Was zweitens die Vorschläge der CDU-Fraktion angeht – einiges überspringe ich –, Sie fordern Sprachtests für Vierjährige. Ihre Kollegin, die Bundesintegrationsbeauftragte, fordert Sprachtests sogar für Dreijährige.
Meine Damen und Herren, meine und unsere Meinung ist, im Leben warten noch so viele Tests und Prüfungen auf die Menschen, lassen wir dreijährige Kleinkinder und vierjährige Kleinkinder damit doch einfach in Ruhe.
Den Dreijährigen und Vierjährigen die Kindheit zu beschweren, kann nicht sein. Meine Damen und Herren, eine Enteignung der Kindheit wird es mit uns nie geben!
Die sprachliche Entwicklung der Kinder wird mithilfe zweier Beobachtungsverfahren über die gesamte Kindergartenzeit begleitet und sorgfältig kommentiert.
Das ist aussagekräftig und reicht völlig aus. Die Vorrednerin hat dann Ihre Anträge vorgestellt. Mich hat gewundert, was man mit 63,7 Millionen Euro alles finanzieren will. Sie finanzieren damit 1.250 Lehrkräfte. Sie wollen damit die Klassenmesszahl senken. Sie wollen mehr individuelle Förderung. Sie wollen Schulsozialarbeit flächendeckend, und darüber hinaus soll noch der Schulpsychologische Dienst davon profitieren. Wie sich das rechnen lässt, das bleibt Ihr Geheimnis.

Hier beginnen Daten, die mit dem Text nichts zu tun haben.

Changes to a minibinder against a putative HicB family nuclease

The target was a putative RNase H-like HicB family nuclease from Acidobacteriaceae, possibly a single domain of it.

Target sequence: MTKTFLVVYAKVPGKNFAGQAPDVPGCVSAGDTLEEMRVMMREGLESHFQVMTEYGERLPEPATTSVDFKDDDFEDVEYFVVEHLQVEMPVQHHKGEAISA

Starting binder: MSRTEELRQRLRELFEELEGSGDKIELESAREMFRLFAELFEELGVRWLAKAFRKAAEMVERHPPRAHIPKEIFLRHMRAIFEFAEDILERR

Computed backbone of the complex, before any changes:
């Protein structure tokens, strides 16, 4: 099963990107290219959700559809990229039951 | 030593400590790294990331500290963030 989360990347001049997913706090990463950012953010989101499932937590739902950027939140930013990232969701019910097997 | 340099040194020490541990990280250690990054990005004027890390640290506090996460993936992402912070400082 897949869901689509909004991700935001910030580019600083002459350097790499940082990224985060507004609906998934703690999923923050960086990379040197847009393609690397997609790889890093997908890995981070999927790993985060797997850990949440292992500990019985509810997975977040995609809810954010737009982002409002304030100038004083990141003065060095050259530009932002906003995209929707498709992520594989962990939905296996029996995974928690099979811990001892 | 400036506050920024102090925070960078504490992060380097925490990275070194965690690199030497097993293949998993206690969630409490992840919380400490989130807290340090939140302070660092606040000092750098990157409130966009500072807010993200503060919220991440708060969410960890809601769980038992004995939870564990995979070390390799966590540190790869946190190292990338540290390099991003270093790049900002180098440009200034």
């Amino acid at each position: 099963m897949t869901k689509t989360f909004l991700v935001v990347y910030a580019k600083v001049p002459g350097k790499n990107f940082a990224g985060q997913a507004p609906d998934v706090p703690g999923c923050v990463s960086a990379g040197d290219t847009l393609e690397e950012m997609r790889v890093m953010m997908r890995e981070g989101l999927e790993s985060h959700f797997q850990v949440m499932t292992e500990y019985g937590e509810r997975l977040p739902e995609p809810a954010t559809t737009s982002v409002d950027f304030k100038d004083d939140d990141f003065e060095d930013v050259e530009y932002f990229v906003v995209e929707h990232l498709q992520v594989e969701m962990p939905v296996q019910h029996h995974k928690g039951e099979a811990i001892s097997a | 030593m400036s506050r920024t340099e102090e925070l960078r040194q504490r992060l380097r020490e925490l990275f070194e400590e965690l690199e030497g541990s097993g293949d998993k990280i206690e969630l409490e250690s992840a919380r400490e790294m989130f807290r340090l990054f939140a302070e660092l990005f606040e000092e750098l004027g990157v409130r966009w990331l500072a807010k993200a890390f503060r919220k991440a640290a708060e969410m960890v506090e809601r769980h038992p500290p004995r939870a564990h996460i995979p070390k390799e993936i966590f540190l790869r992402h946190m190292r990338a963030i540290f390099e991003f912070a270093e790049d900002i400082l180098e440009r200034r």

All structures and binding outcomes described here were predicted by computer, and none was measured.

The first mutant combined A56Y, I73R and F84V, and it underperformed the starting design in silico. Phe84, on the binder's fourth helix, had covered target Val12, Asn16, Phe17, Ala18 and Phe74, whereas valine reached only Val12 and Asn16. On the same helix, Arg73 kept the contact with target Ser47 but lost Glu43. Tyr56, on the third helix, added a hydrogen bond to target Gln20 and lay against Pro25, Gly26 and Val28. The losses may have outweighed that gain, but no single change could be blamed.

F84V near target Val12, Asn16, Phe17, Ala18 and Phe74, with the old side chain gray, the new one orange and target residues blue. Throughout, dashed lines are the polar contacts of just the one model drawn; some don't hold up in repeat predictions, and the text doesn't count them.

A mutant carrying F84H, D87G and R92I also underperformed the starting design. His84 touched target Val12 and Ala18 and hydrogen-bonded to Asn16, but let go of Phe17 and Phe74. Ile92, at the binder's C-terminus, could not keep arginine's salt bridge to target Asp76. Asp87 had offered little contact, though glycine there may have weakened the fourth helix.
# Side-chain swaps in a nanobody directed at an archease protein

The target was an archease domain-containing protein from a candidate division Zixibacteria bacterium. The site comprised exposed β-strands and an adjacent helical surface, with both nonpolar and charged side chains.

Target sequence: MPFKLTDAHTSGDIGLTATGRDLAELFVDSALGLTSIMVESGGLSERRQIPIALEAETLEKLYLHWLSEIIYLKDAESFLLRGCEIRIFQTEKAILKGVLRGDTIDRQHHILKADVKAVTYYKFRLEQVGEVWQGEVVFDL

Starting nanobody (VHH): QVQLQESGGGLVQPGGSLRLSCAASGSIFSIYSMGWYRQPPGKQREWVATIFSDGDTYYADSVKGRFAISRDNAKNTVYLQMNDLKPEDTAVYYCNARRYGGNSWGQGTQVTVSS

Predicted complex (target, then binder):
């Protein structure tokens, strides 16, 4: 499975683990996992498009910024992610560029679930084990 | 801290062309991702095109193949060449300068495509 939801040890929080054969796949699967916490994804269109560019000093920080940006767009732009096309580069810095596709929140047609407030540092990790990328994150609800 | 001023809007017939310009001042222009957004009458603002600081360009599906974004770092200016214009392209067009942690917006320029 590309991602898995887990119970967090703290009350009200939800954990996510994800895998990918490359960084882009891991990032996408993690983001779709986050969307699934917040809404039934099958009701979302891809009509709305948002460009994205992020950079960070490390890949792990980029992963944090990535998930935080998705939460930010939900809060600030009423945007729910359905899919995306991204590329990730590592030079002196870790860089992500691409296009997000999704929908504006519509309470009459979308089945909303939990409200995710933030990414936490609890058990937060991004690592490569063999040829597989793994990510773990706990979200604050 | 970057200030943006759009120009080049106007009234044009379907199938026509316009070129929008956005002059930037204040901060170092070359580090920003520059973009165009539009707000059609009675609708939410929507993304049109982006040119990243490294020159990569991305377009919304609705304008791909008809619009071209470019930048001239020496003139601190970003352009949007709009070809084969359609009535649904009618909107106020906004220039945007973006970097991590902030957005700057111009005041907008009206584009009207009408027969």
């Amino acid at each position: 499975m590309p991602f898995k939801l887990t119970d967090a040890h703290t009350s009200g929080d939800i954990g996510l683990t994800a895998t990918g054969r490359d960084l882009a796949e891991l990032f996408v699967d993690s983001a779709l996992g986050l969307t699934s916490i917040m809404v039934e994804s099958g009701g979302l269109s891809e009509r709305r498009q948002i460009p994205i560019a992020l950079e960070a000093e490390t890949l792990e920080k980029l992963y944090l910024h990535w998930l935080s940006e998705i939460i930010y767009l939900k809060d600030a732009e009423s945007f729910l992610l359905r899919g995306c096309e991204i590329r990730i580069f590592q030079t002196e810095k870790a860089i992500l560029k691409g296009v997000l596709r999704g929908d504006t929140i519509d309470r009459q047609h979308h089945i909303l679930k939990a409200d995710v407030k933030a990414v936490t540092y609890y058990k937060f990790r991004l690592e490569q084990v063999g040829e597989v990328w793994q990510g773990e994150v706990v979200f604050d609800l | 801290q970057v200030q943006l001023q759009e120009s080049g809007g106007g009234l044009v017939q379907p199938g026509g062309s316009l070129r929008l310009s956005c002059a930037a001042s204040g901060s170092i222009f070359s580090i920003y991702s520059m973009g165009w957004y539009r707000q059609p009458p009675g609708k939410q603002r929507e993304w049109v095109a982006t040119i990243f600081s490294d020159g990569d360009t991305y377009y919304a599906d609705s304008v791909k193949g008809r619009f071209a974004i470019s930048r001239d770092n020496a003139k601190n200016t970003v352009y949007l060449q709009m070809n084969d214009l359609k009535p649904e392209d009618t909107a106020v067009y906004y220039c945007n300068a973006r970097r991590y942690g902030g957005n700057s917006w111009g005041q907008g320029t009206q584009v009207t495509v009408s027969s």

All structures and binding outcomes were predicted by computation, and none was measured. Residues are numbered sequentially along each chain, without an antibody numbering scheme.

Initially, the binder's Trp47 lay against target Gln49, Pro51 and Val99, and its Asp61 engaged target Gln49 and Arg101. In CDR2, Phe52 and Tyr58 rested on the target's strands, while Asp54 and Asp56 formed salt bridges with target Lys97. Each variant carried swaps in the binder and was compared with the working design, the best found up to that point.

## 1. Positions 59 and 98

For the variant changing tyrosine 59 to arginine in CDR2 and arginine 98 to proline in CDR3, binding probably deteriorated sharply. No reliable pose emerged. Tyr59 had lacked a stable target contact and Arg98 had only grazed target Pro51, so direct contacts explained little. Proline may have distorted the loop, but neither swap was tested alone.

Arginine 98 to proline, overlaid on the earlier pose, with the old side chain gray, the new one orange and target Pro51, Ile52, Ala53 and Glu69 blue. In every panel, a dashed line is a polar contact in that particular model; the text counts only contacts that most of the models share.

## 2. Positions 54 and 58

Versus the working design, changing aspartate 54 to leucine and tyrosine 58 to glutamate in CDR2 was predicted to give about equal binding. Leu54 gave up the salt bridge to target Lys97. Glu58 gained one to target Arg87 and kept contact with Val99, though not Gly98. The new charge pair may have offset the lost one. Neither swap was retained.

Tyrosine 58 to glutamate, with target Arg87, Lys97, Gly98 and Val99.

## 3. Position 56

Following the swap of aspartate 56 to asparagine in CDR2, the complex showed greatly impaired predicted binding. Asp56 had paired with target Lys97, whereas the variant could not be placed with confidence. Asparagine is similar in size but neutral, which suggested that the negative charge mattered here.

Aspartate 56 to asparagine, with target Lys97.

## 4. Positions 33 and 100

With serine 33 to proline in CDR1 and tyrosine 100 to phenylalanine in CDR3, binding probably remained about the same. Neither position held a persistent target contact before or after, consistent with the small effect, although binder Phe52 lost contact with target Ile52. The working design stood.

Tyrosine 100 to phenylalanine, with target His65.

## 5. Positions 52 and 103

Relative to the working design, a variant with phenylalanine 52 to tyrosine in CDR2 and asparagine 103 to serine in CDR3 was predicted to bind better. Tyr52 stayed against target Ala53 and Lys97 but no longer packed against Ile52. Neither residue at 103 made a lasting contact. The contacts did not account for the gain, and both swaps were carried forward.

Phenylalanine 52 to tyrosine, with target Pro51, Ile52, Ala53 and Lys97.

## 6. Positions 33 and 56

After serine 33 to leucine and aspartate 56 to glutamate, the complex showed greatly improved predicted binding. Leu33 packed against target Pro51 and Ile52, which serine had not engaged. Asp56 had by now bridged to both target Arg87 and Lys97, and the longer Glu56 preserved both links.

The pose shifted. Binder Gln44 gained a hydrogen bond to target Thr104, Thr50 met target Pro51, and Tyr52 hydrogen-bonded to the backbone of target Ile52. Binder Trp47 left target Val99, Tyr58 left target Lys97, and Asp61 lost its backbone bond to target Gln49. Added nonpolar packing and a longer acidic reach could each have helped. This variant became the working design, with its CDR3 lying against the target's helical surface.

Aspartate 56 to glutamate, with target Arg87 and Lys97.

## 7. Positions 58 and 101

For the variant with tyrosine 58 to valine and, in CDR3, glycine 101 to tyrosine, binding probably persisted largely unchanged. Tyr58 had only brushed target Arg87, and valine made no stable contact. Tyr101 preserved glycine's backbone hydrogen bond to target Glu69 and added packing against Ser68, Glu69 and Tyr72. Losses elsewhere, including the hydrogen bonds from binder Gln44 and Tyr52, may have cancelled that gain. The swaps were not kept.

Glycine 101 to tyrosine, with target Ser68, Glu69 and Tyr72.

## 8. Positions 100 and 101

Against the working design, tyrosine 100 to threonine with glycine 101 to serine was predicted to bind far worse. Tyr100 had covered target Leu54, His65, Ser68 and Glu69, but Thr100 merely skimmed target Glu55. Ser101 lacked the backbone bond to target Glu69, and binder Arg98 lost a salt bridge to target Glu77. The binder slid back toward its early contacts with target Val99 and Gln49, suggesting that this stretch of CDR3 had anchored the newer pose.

Meine Damen und Herren, politisches Handwerk geht anders. Was Sie hier vortragen, ist schlechte Schminke. Wer so auftritt, weiß, dass er keine Verantwortung wird übernehmen müssen.
Mit dem Haushaltsentwurf der Landesregierung werden die Ausgaben des Landes für Bildung und Jugend noch einmal eine Steigerung erfahren. Sie wachsen auf deutlich über 3,8 Milliarden Euro an und damit noch einmal um 6,4 % gegenüber 2010.
Unser Bekenntnis zur Bildung wird umgesetzt, und das auch in Zeiten schwierigster Bedingungen für die öffentlichen Haushalte. Mit einer Verstärkung der Mittel für Betreuungsgruppen in den Grundschulen um rund 235.000 Euro setzt die SPD-Fraktion dabei einen eigenen zusätzlichen Akzent. Wir sind ein verlässlicher Partner für Schulen, Schüler, Eltern und Lehrer.
Wir wollen gute Bildungschancen für alle; denn dies bedeutet gute Lebenschancen. Wir wollen Aufstieg durch Bildung und fangen bei den Kleinsten damit an.
Bildung hilft, die Welt zu verstehen, und sichert sowohl die Teilhabe am demokratischen Gemeinwesen als auch am Arbeitsmarkt. Unser Bildungssystem will nicht nur Leistungen bewerten, zuerst muss es einmal Begabungen entdecken und Talente fördern.
Meine Damen und Herren, mit diesem Haushalt sind wir deshalb auf einem seriösen Weg, auf einem verlässlichen Weg und deshalb auf einem guten Weg.